Tanvi Khanna also represents Columbia Lions in Ivy League and was named first team All-Ivy League for three consecutive years from 2016-2018.
South Asian Games 2018 Nepal Gold medallist in the individual event.

Tanvi Khanna was also part of senior women squash team for the 2023 Asian Games.

In September 2023 she became the top ranked squash player of India replacing Joshna Chinappa and in the process achieving the world ranking of 69.

Tanvi Khanna is part of Indian Women's squash team for 2023 Asian Games to be held in Hangzhou in China.

== Titles ==

In Year 2019, Tanvi Khanna claimed the sixth Bengal Open squash tournament for the women's title .

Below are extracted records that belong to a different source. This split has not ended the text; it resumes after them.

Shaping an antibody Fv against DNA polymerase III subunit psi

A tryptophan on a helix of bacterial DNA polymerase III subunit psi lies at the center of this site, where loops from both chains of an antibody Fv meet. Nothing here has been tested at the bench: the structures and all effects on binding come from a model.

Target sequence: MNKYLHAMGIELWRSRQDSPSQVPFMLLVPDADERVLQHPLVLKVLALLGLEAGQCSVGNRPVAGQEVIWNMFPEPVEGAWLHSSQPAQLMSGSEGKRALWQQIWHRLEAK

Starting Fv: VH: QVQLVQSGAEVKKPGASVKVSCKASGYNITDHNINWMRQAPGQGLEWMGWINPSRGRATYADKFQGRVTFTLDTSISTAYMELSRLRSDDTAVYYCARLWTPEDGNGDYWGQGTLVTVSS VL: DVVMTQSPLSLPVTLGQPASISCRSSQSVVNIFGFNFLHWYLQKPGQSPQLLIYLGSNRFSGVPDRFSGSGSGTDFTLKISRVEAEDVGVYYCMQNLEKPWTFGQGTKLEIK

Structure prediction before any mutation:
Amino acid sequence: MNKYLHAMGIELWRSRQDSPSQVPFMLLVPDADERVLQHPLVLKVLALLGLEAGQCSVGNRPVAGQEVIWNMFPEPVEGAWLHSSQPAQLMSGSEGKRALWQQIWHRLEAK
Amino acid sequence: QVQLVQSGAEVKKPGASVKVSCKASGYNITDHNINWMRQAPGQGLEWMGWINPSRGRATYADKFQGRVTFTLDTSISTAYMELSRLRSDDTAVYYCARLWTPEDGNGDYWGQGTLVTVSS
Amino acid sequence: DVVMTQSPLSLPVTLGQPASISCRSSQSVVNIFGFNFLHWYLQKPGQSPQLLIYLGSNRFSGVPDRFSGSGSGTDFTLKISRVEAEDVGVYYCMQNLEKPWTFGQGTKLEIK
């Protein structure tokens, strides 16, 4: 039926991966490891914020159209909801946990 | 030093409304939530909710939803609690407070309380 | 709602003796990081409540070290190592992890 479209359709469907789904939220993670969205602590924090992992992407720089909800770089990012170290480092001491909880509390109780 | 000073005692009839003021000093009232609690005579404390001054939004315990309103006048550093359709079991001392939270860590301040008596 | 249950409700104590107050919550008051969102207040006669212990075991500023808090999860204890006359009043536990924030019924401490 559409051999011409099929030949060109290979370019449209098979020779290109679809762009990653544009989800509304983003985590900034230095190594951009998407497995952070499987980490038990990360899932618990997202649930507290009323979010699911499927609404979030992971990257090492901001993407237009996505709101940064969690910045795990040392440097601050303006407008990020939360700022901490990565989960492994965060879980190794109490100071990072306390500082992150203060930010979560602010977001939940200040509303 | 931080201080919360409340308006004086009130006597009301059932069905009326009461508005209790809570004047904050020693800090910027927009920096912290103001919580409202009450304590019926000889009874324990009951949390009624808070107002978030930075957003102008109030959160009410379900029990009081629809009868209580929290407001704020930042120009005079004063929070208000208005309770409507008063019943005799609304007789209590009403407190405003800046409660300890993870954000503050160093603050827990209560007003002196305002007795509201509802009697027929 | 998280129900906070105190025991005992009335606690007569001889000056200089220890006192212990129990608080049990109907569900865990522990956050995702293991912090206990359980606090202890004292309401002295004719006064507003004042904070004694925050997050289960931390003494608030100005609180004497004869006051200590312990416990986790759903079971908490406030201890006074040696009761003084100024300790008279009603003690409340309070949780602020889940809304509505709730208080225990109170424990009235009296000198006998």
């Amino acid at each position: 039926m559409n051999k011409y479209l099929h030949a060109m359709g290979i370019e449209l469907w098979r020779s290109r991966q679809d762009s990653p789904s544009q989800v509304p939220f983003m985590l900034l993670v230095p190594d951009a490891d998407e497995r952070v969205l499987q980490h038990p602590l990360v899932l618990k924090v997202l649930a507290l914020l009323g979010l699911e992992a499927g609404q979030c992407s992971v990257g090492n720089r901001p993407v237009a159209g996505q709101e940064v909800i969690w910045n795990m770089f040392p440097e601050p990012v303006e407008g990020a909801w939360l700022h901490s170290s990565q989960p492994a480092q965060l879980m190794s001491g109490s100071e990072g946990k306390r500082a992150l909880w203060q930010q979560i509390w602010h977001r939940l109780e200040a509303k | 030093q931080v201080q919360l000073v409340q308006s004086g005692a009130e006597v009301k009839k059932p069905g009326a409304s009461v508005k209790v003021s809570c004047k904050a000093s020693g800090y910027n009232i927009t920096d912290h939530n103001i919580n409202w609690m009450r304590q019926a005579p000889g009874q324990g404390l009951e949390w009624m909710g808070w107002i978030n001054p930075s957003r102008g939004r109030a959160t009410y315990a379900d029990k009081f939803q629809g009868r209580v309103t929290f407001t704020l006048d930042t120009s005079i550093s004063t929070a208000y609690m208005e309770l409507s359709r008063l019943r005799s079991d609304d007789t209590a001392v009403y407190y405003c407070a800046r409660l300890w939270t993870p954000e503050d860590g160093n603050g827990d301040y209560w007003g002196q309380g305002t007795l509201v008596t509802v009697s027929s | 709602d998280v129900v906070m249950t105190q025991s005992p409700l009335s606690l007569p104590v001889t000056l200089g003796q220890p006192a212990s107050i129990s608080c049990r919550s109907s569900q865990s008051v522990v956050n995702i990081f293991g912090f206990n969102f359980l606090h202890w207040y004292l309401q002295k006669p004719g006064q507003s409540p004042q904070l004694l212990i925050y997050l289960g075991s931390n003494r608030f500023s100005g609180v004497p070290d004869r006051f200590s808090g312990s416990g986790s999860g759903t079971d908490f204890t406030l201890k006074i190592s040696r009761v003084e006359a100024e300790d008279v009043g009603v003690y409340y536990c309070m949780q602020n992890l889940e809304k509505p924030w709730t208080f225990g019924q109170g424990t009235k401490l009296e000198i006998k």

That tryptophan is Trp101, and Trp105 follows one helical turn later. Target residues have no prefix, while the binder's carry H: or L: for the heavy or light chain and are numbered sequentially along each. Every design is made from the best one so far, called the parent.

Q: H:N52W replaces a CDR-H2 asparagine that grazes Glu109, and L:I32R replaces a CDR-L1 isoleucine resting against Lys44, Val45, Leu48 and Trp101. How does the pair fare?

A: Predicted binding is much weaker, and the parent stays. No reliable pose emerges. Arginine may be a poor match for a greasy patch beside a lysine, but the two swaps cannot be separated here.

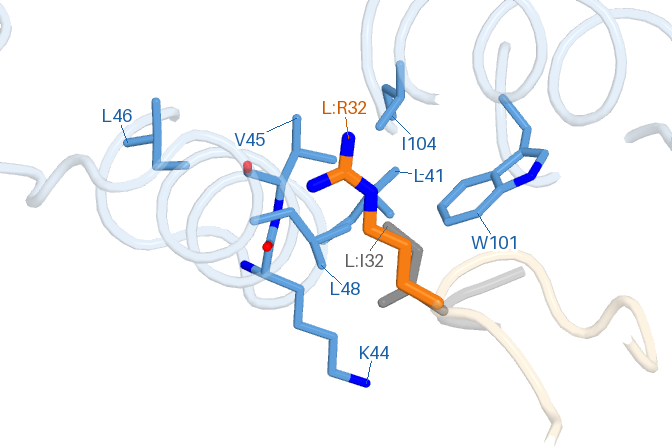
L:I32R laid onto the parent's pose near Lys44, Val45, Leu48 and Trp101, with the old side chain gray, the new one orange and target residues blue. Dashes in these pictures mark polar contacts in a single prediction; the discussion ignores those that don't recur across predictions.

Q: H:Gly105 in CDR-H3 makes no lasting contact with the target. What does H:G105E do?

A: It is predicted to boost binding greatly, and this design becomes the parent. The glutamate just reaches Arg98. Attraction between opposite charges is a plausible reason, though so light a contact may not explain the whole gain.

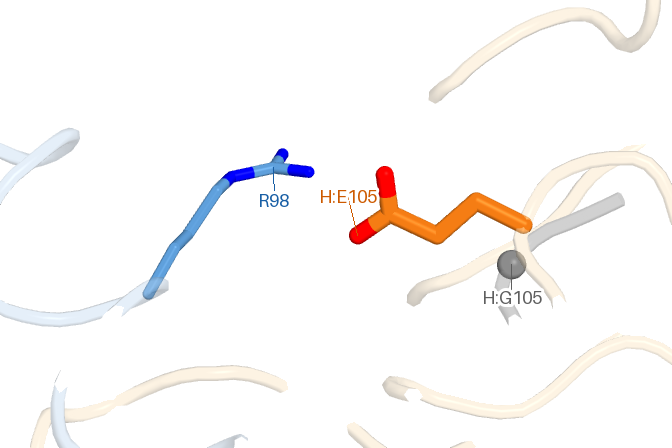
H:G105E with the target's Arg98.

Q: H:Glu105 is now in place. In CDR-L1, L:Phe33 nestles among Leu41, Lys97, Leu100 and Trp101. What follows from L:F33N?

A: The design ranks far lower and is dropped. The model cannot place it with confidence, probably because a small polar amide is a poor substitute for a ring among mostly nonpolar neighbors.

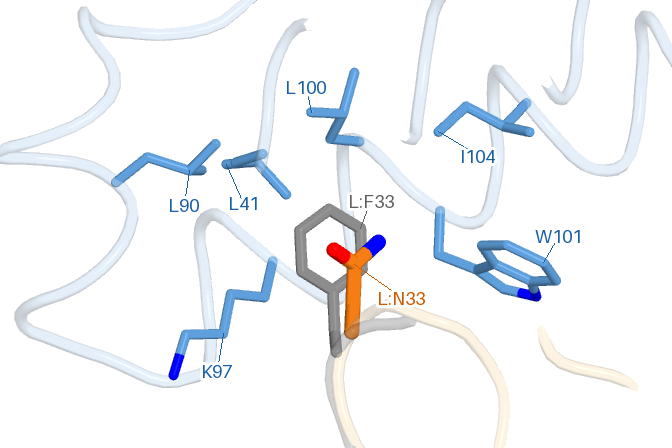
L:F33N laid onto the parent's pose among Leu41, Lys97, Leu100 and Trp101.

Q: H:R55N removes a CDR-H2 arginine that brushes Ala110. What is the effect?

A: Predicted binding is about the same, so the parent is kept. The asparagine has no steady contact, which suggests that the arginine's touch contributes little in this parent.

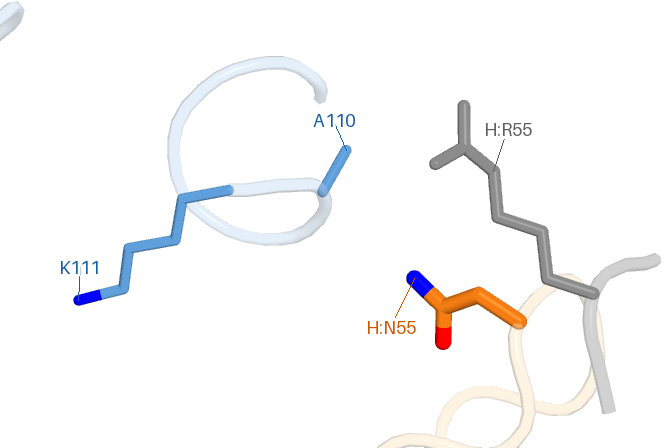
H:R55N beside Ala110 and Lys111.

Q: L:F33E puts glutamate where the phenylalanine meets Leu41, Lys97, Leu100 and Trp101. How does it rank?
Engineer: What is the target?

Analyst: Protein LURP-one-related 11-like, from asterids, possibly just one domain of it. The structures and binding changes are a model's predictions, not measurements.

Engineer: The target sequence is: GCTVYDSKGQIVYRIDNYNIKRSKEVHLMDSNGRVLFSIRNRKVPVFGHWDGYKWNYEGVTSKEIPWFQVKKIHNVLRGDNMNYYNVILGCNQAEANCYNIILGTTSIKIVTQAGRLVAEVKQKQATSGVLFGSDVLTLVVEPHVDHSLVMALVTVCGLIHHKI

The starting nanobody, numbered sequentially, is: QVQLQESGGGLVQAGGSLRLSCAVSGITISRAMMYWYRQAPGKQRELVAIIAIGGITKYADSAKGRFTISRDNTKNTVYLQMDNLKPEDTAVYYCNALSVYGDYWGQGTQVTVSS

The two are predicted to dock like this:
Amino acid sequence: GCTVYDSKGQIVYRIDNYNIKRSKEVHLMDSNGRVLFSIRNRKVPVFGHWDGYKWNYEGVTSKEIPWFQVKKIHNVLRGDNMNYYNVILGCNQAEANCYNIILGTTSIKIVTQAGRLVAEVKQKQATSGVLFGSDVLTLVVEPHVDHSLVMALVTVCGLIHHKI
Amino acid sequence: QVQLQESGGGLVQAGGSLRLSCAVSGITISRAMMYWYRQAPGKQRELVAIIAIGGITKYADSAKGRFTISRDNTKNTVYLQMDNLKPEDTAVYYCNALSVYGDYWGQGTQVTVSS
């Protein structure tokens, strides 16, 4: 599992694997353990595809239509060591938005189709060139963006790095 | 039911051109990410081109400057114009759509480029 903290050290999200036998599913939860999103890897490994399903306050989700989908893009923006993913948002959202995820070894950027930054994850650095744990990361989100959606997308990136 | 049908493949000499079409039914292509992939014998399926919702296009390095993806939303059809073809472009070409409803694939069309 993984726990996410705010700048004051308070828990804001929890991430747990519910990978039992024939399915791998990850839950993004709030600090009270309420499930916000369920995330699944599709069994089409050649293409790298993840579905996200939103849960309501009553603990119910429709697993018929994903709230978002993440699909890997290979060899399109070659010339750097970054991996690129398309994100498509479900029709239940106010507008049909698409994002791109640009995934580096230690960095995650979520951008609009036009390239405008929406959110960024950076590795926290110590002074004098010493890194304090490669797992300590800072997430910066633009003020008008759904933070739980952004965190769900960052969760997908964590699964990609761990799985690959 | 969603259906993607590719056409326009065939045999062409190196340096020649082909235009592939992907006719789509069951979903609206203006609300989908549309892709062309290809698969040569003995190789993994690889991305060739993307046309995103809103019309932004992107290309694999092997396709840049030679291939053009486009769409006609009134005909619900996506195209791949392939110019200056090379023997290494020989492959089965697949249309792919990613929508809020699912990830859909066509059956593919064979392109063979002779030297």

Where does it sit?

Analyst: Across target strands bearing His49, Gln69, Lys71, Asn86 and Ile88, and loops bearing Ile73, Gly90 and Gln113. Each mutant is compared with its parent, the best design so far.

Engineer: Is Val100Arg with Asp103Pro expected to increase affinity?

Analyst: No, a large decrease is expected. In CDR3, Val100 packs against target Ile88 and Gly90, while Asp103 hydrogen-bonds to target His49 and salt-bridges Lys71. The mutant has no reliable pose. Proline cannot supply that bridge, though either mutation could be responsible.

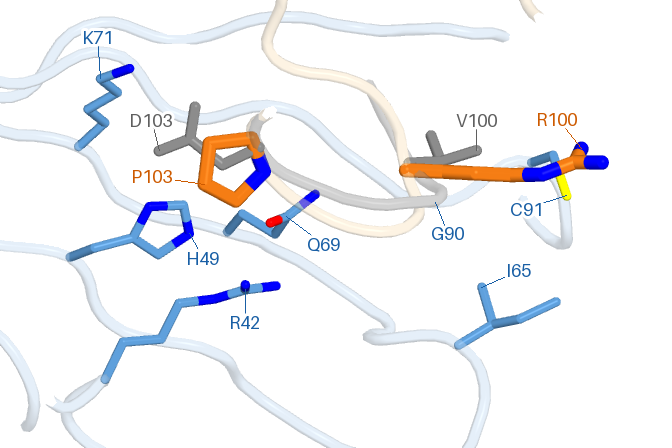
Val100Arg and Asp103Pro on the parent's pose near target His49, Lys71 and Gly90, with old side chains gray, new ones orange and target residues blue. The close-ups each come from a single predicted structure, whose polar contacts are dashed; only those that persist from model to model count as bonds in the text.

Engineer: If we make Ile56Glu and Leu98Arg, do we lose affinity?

In Year 2021 Tanvi Khanna won her first PSA Challenger Tour-10 Event at the HCL-SRFI Indian tour Chennai Leg-3 Event by defeating Sunayana Kuruvilla in finals in a five set thriller match 11-5,9-11,7-11,11-7,15-13.

In Year 2021 Tanvi Khanna won her second PSA Challenger Tour event by defeating Sunayna Kuruvilla 7-11,7-11,9-11 at the HCL-SRFI Indian tour Noida Leg during the women's final.

Tanvi Khanna won the women's North Coast Open 2023 title Championship making her current year champion for the new Costa North Coast tournament. This win gave her third PSA title in the career.

Tanvi Khanna who was seeded 6th, won the HCL $9000 PSA Challenger Squash Tournament on 12 September 2025 at Otters Club defeating Egyptian Top Seed Amina El Rihany.